The places in which I make home, both as the subject matter and the location where the work is made, are also directly connected to my work. This is evident in "40 Days Forty Sacraments", which exclusively depicts my current home—objects that I own, the space as I have arranged it, and in two instances, my own reflection as seen in a window and mirror. And again, in "Pages from a Visual Journal", the work is a record of home, but this time through the eyes of a traveler who experiences home as where she is.
The Human Condition
Oil Paintings of Captured Moments
by Emily Moore
September 7 - October 5, 2016
Artist’s reception and lecture: Wednesday Sept. 14, at 6.30 pm. in the John and Linda Friend Art Gallery in Grimm Hall.
Emily Moore is an emerging artist, born and raised in Orange County, California.
Inspired by the art of her grandmother at a young age, she’s been drawing ever
since. Her true passion is for portraiture, a form that allows her to capture the
subtle nuance of emotion and personality in her subjects’ faces, while also
elucidating the idiosyncrasies that characterize all interpersonal relationships.
Through her work, Moore explores the essence of an individual. To her, the face
is a window into the soul, revealing one’s innermost being - a unique collection
of experiences: moments of joy, trials of the spirit, times of hope prevailing
against the darkness. In her art, she places a considerable emphasis on the
representation of unspoken relationship dynamics and the human psyche.
For her, art is a means of escape from our everyday realities, by which she is able to
both conceive of and craft a world of her own.
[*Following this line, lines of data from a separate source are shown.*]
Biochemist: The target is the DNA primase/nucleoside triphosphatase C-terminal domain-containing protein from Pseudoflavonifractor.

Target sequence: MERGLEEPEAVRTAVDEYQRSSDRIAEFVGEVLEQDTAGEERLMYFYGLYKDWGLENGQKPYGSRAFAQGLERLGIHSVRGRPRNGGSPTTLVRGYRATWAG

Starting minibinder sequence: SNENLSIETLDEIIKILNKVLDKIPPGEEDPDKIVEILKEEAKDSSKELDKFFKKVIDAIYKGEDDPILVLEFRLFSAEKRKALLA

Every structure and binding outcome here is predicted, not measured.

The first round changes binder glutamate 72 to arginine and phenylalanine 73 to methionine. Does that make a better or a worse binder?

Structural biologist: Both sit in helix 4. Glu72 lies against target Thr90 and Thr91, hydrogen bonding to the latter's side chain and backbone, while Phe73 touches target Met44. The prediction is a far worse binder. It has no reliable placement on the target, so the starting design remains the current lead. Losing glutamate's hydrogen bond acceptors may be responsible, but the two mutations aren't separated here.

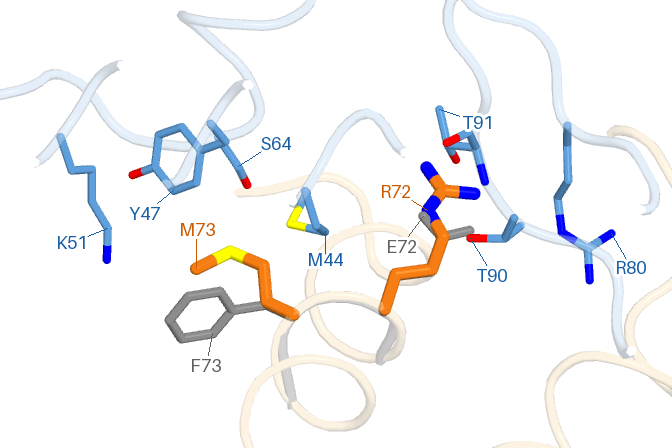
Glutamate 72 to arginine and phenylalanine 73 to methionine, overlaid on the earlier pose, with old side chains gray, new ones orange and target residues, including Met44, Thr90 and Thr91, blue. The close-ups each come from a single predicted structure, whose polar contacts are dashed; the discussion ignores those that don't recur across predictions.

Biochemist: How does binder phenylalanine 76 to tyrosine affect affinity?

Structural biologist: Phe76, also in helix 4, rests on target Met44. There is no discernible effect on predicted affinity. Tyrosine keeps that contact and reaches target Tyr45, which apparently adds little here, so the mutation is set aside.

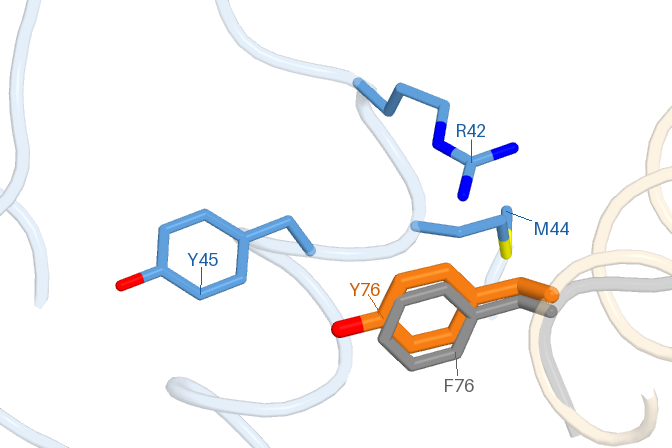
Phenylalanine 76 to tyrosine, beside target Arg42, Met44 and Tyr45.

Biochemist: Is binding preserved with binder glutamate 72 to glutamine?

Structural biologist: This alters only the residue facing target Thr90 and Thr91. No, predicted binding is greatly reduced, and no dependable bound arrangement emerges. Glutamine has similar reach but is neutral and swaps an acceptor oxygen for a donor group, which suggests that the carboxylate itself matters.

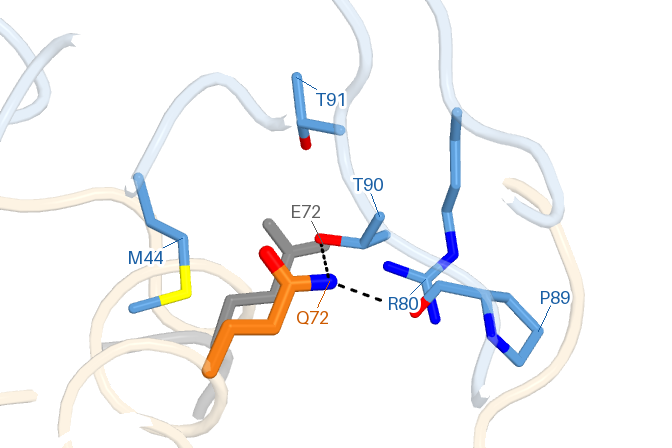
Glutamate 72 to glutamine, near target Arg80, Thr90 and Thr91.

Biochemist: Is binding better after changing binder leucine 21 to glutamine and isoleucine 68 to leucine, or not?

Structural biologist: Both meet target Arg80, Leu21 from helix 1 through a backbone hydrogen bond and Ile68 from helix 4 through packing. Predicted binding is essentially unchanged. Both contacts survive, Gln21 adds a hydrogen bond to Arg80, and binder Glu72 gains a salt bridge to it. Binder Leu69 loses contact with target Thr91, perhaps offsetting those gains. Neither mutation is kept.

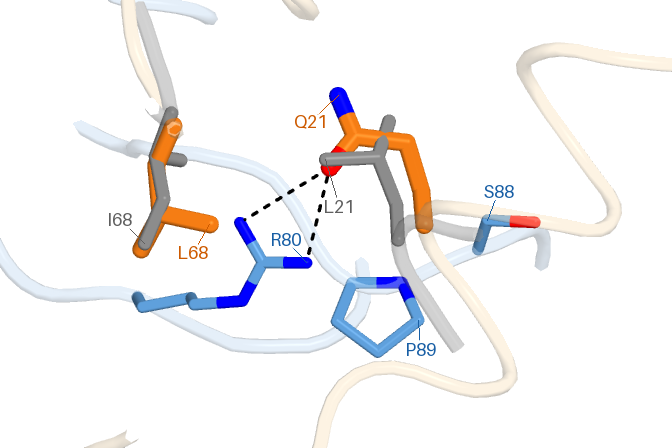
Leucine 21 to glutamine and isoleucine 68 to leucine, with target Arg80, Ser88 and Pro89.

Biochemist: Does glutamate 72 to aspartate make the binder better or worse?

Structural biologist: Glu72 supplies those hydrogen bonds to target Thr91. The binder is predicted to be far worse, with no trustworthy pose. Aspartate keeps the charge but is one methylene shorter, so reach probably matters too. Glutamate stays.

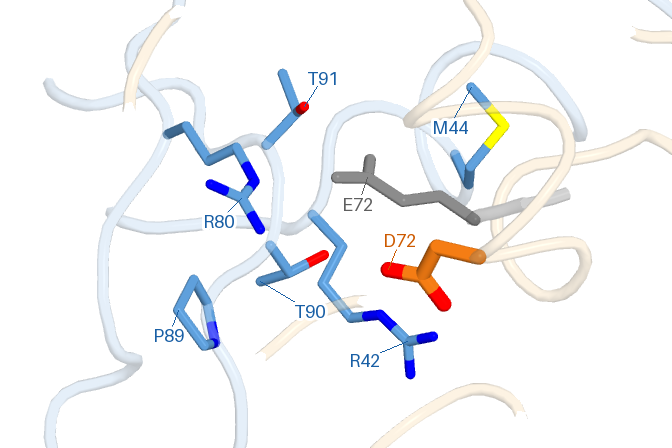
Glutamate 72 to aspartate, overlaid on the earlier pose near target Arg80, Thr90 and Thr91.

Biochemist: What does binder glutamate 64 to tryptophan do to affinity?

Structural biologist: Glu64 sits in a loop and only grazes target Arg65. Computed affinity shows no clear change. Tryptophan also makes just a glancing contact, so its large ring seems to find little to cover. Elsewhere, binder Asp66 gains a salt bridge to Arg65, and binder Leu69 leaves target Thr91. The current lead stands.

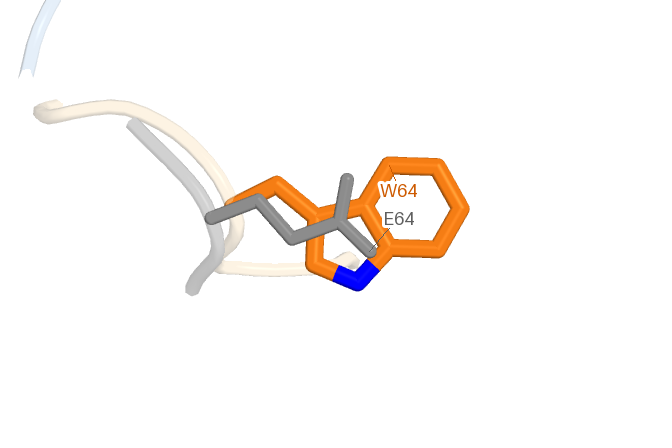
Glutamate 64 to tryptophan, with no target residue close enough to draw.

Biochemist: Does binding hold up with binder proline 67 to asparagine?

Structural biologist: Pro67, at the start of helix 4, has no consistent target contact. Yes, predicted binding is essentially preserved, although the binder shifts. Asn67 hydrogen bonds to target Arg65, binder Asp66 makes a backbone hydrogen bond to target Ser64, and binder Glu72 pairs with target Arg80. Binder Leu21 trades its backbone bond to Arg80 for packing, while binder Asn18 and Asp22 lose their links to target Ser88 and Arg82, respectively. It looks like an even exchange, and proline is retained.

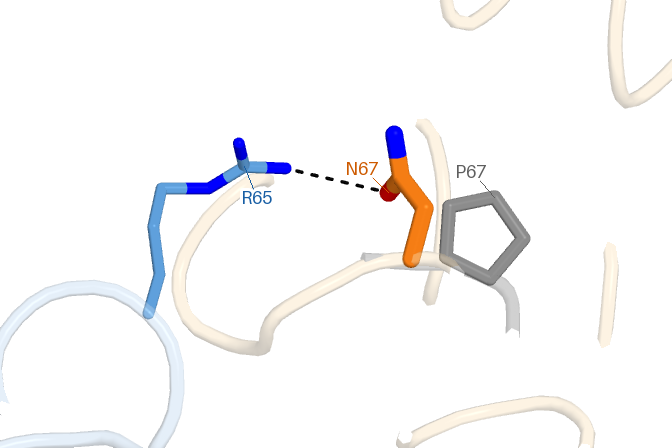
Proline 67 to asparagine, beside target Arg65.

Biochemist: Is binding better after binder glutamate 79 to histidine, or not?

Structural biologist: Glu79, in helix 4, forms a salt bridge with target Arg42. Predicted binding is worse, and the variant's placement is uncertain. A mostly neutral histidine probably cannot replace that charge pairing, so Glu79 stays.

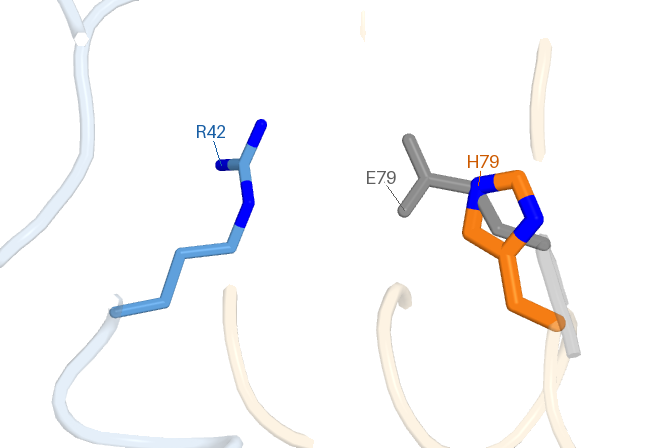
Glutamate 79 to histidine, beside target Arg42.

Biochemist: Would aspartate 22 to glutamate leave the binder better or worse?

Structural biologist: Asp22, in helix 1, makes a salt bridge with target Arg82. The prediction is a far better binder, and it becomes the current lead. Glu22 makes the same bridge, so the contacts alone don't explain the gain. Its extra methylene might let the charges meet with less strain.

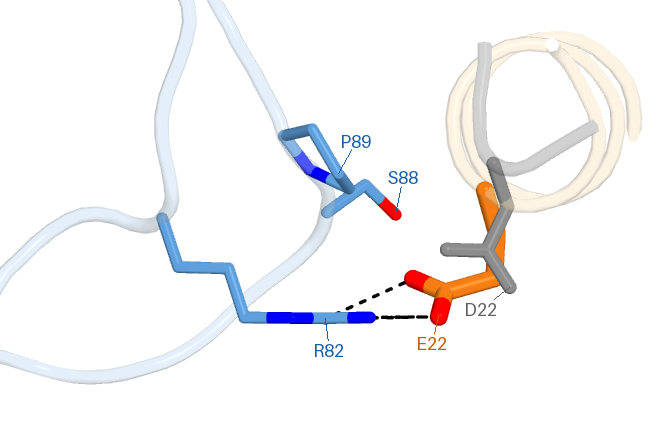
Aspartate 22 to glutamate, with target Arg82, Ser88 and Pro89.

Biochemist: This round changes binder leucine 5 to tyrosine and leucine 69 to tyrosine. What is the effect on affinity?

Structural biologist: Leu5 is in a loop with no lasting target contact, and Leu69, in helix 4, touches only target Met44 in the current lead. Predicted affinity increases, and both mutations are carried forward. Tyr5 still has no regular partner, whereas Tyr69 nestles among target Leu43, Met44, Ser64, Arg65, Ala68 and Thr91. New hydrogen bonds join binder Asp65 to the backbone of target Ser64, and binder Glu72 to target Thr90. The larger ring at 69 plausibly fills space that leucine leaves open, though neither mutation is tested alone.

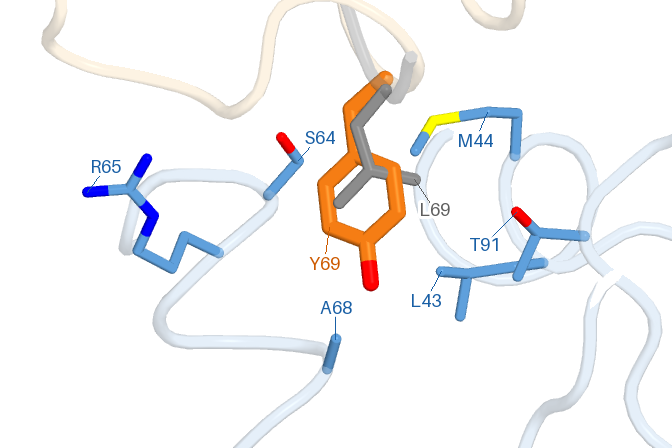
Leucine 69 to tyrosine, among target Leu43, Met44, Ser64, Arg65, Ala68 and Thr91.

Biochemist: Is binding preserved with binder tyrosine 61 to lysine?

Since all talents are from God, in
thanksgiving, Emily echoes composer Bach with the words "Soli deo Gloria",
meaning Glory to God alone, in appreciation for her love of art.
Currently, Emily is earning her Master of Fine Arts degree at Laguna College of
Art and Design (LCAD). In years prior, she received her art education at
Concordia University Irvine (BA in Art and BA in Business Administration '13) and
Orange County High School of the Arts.